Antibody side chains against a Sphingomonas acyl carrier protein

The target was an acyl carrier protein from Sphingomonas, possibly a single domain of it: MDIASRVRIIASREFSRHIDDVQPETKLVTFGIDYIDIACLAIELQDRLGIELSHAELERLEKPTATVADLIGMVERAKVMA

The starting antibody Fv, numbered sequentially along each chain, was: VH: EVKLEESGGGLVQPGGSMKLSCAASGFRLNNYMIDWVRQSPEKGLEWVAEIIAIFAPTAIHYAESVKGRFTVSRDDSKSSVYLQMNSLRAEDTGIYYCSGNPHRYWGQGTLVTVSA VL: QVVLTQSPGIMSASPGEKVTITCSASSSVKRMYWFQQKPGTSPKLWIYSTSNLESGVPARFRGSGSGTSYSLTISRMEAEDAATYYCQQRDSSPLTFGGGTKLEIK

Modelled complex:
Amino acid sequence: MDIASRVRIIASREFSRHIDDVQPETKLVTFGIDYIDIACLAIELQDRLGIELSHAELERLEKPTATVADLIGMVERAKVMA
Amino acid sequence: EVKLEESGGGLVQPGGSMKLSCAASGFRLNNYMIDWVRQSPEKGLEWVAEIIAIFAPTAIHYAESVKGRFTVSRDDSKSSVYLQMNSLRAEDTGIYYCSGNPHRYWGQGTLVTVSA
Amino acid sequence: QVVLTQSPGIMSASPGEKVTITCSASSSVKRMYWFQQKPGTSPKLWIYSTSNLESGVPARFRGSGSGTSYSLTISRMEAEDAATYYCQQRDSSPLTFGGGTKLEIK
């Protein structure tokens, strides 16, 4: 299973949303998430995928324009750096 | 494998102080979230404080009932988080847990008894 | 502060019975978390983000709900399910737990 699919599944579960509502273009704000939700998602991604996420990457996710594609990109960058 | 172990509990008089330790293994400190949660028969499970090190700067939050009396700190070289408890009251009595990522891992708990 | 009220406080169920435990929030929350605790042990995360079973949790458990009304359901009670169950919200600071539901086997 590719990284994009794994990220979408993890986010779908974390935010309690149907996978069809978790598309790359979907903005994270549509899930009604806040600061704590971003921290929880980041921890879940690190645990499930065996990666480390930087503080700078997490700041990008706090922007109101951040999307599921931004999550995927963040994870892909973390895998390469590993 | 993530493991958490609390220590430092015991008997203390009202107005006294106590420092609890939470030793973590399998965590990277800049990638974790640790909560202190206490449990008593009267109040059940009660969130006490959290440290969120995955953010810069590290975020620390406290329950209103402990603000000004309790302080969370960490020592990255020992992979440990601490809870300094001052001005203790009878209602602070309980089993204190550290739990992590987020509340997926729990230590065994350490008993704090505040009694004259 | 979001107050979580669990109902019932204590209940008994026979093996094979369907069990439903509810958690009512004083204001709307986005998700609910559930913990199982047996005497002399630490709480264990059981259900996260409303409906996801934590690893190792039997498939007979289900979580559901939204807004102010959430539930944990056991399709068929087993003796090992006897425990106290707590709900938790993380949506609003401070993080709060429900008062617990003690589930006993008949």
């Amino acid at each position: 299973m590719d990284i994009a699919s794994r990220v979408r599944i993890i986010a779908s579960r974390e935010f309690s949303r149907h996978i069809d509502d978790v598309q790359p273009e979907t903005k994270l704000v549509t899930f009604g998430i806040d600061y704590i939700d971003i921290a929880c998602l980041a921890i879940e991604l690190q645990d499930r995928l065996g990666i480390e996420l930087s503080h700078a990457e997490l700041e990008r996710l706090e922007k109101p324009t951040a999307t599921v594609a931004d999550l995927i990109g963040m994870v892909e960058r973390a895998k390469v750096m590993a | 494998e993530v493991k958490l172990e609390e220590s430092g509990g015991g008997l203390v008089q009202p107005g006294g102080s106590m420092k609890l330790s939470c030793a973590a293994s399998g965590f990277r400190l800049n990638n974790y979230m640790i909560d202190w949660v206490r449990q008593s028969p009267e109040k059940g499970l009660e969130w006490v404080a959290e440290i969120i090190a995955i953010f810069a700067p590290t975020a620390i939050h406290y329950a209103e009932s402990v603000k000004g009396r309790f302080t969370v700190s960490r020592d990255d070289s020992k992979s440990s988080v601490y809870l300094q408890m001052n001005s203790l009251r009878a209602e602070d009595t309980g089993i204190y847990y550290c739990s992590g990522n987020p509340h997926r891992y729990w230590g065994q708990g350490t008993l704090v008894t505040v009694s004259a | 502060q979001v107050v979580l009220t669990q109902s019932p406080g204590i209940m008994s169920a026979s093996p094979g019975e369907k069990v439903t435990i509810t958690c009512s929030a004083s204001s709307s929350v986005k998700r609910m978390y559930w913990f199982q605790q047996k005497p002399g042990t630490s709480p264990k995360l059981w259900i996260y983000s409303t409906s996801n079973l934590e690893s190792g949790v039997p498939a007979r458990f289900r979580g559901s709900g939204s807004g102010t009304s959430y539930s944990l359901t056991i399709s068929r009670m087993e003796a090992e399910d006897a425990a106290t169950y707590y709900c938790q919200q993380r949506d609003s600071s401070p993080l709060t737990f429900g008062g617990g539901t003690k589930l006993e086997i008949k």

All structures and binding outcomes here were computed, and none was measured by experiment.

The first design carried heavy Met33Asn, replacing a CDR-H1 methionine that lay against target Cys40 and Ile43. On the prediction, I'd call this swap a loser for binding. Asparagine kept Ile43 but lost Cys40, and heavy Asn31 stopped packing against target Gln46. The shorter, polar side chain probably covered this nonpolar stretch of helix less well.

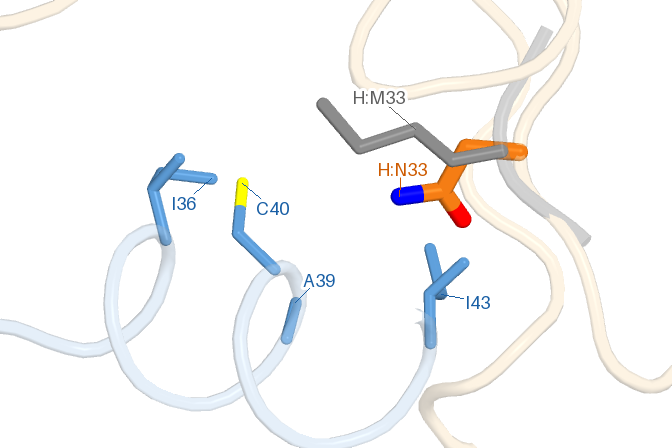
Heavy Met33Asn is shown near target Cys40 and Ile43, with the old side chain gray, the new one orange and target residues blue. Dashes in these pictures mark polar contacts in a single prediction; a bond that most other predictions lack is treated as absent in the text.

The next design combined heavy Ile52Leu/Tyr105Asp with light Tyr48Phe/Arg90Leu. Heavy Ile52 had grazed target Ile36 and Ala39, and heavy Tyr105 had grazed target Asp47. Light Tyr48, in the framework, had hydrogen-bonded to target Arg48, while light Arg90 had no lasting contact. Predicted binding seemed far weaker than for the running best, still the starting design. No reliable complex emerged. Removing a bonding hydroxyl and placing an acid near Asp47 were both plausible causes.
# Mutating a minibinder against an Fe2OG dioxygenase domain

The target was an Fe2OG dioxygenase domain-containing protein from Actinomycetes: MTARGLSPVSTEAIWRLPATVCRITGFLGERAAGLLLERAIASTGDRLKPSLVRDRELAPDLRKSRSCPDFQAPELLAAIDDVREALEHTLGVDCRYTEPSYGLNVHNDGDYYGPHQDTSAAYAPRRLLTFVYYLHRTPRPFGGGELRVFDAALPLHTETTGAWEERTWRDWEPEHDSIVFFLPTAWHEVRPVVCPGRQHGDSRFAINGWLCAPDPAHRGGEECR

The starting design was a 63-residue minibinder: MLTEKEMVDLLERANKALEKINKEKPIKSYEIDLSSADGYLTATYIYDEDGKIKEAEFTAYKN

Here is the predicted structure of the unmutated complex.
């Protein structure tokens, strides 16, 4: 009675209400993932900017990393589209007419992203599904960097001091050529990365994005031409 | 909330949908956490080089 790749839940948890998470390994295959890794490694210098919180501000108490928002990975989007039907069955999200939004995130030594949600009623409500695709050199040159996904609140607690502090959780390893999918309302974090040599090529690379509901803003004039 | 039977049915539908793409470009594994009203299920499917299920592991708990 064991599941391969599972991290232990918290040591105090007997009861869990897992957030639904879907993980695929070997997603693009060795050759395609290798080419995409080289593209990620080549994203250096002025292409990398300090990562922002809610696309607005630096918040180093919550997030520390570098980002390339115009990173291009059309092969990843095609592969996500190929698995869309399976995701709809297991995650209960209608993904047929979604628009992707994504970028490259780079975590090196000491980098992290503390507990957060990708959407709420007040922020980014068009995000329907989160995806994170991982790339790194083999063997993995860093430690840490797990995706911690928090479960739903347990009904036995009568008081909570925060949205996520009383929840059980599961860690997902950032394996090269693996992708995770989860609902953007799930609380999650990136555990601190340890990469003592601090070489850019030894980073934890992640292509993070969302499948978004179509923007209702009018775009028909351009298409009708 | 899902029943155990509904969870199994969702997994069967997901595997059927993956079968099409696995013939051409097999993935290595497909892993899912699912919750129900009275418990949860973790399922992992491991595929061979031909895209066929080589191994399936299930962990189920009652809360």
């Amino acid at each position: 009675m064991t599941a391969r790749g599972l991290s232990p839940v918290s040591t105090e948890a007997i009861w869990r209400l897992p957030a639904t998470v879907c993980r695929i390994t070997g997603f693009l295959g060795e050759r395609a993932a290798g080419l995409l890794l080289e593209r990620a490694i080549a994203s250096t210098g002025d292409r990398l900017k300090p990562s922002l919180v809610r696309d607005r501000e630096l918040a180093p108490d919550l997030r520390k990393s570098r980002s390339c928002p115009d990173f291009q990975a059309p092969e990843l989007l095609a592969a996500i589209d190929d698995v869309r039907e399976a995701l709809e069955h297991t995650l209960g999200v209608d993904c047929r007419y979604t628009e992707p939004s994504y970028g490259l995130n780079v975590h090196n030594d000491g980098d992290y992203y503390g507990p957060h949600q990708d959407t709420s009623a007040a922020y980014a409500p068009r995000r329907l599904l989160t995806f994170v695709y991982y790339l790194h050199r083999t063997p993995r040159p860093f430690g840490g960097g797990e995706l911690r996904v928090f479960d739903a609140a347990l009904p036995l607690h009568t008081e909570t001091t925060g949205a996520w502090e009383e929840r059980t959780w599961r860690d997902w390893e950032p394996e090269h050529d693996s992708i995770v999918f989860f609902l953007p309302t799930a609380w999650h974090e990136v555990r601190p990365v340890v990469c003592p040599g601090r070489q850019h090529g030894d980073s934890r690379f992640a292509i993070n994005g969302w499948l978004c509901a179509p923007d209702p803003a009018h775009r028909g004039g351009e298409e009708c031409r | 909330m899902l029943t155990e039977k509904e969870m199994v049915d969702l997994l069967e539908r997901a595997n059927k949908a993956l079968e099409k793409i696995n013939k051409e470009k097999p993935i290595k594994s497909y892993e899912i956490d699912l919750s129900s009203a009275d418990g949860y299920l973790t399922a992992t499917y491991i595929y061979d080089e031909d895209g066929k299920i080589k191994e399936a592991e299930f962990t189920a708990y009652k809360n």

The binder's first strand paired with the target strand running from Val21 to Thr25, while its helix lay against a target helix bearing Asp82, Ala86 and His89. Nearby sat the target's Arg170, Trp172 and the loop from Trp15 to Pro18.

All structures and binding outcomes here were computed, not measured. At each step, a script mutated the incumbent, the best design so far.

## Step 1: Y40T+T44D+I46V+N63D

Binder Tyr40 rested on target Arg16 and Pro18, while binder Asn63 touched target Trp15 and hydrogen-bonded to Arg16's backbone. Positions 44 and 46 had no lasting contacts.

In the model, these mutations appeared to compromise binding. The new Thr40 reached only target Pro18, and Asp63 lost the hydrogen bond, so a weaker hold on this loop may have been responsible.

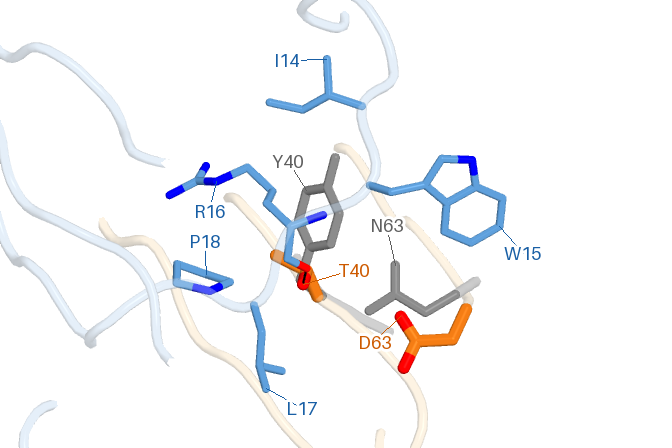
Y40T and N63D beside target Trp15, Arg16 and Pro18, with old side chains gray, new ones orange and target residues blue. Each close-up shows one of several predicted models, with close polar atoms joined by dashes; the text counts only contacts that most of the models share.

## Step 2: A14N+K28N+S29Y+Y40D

● ● ●

Only the lines from the first line of the records through the line containing "The target was an acyl" should be repeated, exactly as they appear.

__SOLUTION TO THIS TASK__.
Antibody side chains against a Sphingomonas acyl carrier protein

The target was an acyl carrier protein from Sphingomonas, possibly a single domain of it: MDIASRVRIIASREFSRHIDDVQPETKLVTFGIDYIDIACLAIELQDRLGIELSHAELERLEKPTATVADLIGMVERAKVMA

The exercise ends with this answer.